The first draft was surprisingly quick—about six weeks. I started it on a train ride and couldn’t type fast enough. Then next day, I took it with me on a family vacation to Mexico, where I typed at the beach, at the pool, on local sweaty bumpy buses to and from Chichen Itza, on the plane ride home, and then every morning and night until I finished. I spent two months revising it before I sent it off, mumbling a prayer at the mailbox. Editing was slower than I’d imagined, but I enjoyed every step of the process.
If your reader could only take away one emotion, theme, or idea from ASSIASM, what would you want it to be?
Hope. Things are never as bad as things may seem. Except when they are.
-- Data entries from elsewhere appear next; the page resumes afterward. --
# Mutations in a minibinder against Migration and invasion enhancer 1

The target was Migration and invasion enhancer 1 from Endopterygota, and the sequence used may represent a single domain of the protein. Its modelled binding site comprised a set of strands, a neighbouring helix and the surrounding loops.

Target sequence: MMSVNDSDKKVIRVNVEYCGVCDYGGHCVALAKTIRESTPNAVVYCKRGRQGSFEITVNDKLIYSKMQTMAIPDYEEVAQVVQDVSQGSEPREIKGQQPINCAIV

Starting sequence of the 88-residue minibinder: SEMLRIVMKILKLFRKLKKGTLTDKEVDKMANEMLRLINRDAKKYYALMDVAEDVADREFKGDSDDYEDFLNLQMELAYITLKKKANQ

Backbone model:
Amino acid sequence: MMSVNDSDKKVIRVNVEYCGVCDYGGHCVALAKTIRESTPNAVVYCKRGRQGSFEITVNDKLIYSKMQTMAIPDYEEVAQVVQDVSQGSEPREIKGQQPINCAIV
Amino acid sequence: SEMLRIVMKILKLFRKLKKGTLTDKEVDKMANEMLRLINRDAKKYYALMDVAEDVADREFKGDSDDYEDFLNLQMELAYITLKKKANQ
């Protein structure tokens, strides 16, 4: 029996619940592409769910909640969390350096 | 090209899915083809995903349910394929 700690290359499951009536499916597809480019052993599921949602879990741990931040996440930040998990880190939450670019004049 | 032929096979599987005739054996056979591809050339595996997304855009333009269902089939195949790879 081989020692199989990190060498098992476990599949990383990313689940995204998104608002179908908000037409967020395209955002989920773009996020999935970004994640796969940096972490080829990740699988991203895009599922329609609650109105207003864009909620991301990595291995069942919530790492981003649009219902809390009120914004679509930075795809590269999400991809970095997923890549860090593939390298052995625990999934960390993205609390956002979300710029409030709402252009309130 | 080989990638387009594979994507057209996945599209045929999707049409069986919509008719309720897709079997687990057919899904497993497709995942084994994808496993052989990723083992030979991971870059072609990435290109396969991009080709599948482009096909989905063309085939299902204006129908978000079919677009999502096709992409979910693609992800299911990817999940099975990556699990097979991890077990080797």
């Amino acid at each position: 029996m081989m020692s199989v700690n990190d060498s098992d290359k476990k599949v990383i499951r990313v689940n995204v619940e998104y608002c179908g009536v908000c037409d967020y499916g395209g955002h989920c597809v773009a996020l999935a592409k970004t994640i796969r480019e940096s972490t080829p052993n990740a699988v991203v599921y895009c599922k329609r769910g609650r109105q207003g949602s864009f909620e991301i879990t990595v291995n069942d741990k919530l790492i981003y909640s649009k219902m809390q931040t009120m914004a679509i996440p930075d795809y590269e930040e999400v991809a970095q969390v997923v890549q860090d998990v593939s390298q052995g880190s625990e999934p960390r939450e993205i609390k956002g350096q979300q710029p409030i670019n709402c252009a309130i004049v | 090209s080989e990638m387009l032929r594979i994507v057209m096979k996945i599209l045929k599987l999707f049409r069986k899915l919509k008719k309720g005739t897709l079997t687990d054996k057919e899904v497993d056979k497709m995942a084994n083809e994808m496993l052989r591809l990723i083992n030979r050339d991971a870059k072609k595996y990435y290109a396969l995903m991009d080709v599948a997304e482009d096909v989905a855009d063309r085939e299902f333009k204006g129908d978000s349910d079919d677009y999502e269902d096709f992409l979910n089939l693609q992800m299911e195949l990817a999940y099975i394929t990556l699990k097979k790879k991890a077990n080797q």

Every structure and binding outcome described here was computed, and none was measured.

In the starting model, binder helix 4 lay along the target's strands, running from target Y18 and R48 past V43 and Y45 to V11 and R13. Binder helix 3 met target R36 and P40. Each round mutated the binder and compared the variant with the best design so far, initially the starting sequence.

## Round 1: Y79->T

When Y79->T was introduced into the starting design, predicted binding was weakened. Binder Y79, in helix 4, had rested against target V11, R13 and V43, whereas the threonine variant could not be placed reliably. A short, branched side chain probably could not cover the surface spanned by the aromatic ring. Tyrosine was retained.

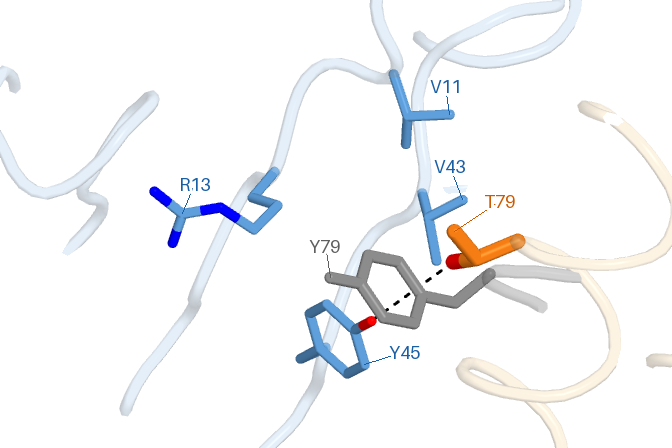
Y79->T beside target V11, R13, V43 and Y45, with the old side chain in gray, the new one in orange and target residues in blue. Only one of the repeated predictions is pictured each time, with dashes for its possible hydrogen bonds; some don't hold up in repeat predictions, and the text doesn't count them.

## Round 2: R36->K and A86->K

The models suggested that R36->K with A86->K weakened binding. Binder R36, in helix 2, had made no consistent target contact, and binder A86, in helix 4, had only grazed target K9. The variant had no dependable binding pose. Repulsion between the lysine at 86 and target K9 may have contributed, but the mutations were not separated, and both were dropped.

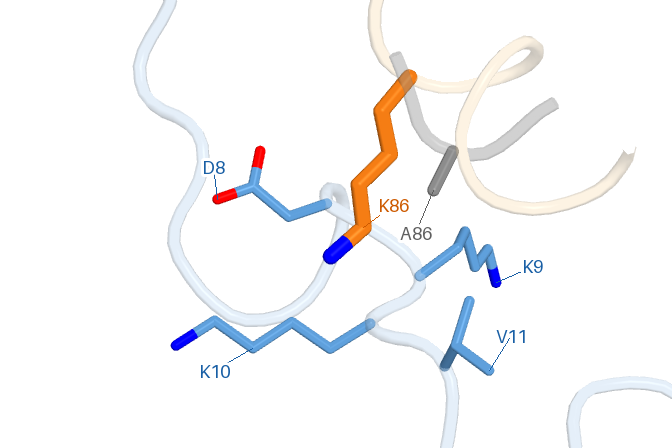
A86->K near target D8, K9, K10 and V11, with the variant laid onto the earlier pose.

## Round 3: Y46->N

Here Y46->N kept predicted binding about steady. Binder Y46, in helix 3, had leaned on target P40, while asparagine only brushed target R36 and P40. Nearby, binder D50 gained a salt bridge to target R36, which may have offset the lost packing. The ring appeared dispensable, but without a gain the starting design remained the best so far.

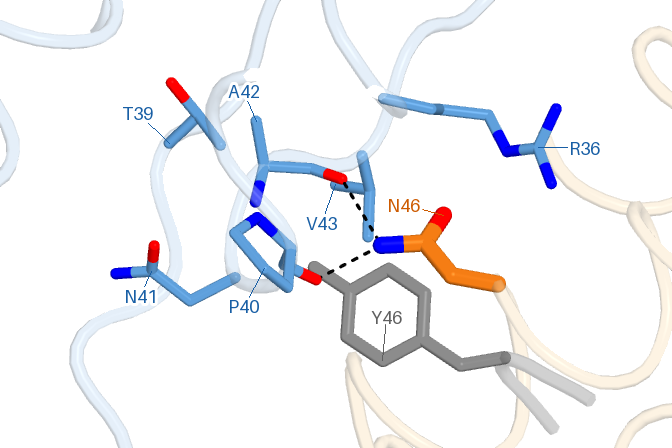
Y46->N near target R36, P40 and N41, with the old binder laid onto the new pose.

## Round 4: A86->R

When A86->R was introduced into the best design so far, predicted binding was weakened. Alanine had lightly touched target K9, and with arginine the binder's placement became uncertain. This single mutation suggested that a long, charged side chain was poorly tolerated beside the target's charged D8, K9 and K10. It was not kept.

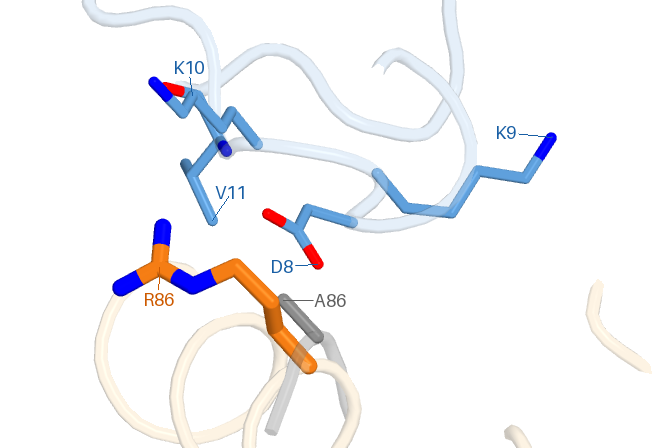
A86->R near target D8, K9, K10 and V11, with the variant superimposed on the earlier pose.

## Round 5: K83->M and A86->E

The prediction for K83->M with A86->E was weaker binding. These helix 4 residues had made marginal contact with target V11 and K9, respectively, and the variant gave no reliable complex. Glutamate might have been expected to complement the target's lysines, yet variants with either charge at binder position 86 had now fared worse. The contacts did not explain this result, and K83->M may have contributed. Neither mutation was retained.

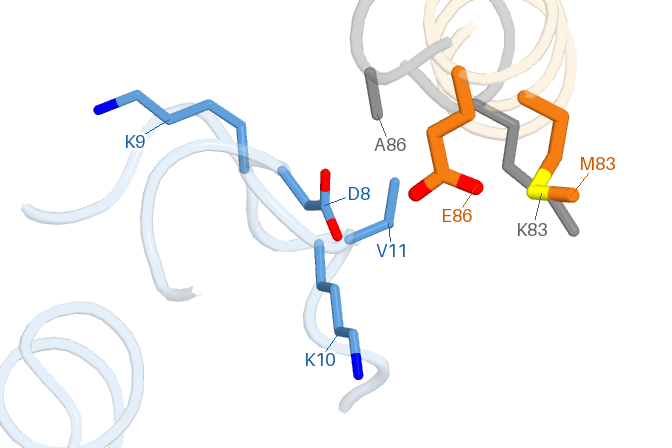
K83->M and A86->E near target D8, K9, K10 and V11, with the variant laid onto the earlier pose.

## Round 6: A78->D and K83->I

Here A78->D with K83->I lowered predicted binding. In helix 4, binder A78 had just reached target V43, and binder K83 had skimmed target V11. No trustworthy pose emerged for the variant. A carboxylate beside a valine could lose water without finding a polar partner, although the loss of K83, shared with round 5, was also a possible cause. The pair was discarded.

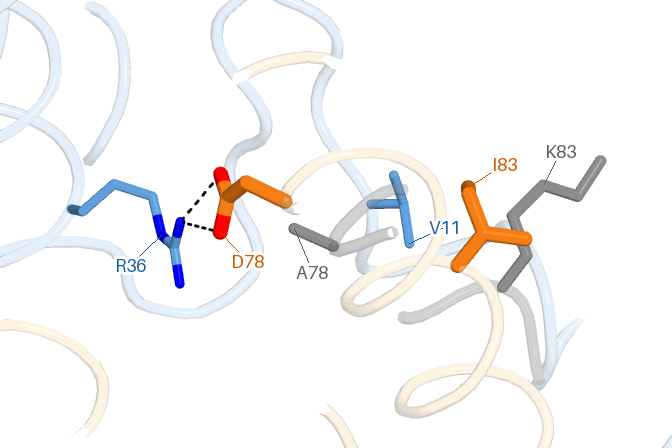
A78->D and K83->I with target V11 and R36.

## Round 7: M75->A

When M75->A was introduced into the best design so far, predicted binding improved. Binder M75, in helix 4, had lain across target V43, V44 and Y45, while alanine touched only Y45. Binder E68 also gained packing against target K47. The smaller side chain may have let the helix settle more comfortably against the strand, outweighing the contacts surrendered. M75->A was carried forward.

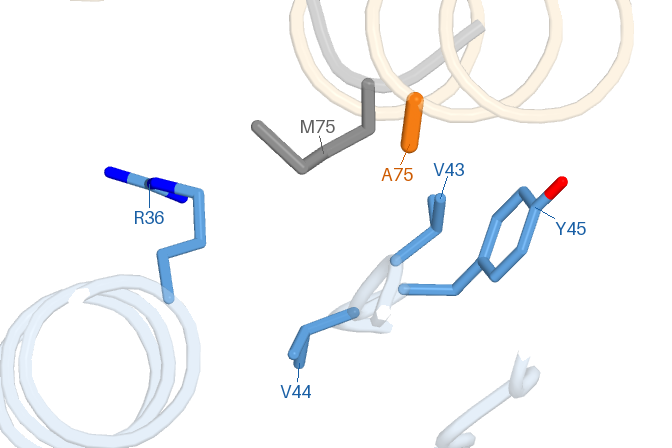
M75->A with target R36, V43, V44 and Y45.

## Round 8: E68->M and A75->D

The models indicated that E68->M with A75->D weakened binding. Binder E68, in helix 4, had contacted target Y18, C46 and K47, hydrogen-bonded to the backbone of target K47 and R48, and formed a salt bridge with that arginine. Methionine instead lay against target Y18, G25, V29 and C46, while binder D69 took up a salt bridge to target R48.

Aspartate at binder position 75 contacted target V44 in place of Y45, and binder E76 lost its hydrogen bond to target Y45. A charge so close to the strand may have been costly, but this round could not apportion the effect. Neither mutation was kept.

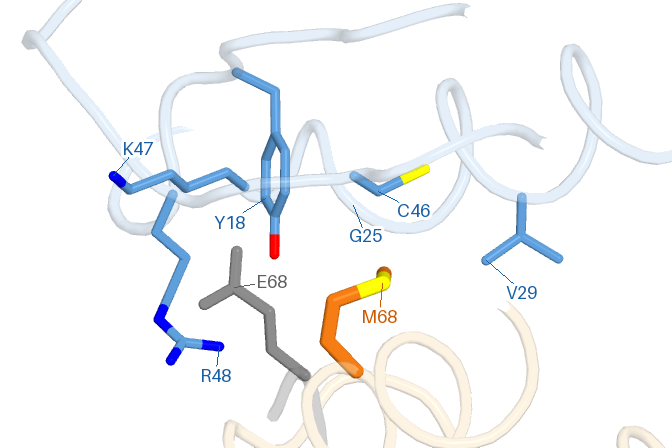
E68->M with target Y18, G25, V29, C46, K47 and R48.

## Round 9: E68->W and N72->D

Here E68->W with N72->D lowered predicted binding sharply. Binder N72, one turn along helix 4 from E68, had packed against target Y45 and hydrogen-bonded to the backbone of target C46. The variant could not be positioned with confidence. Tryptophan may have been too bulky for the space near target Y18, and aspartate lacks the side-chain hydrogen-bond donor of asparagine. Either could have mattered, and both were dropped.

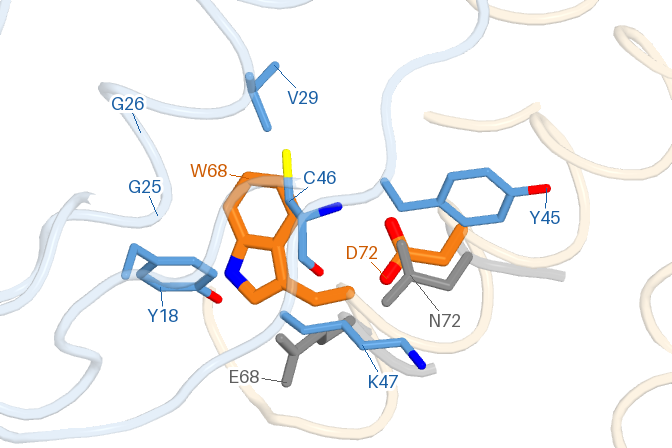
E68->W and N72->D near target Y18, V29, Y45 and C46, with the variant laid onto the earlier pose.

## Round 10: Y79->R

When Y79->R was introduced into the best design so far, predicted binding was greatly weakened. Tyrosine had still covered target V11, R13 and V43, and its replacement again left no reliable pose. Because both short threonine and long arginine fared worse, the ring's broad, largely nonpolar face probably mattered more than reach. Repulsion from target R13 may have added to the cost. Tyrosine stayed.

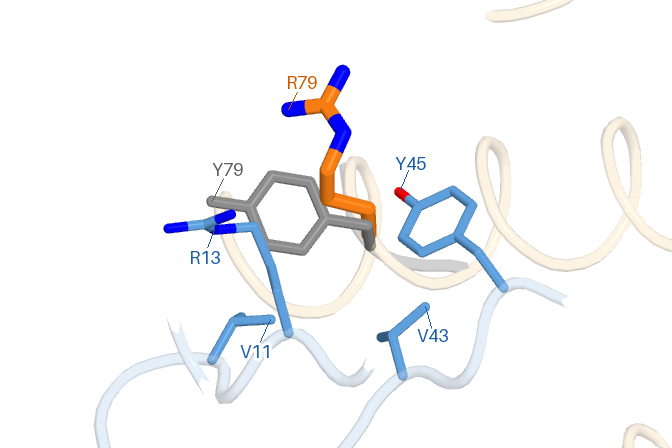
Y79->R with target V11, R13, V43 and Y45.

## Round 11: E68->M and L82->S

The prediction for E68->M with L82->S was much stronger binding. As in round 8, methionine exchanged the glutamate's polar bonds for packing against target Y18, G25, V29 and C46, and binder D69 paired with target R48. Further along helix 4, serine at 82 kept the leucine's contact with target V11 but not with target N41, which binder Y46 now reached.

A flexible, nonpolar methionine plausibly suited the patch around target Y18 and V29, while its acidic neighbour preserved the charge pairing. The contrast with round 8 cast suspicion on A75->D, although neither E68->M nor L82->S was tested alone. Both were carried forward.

But even then, you’ve gotta hope.
What's the most surprising thing you've learned since becoming a writer?How long it takes for a book to be published. And how often I get to the keyboard and think, “Holy crap, my powers are gone! What happened to my ability to write complete sentences?”
Beyond the typical--never give up, believe in yourself--what would be the single best advice you'd like to give another writer?
Momentum is everything. Write every day. I find that if I take days off in the middle of a project, I lose the voices of my characters and am less motivated to push through.
What do you think are your strongest and weakest points in writing?
Strength: creativity, especially in my characters.
Weakness: There’s isn’t enough room on the internet galaxy for this list.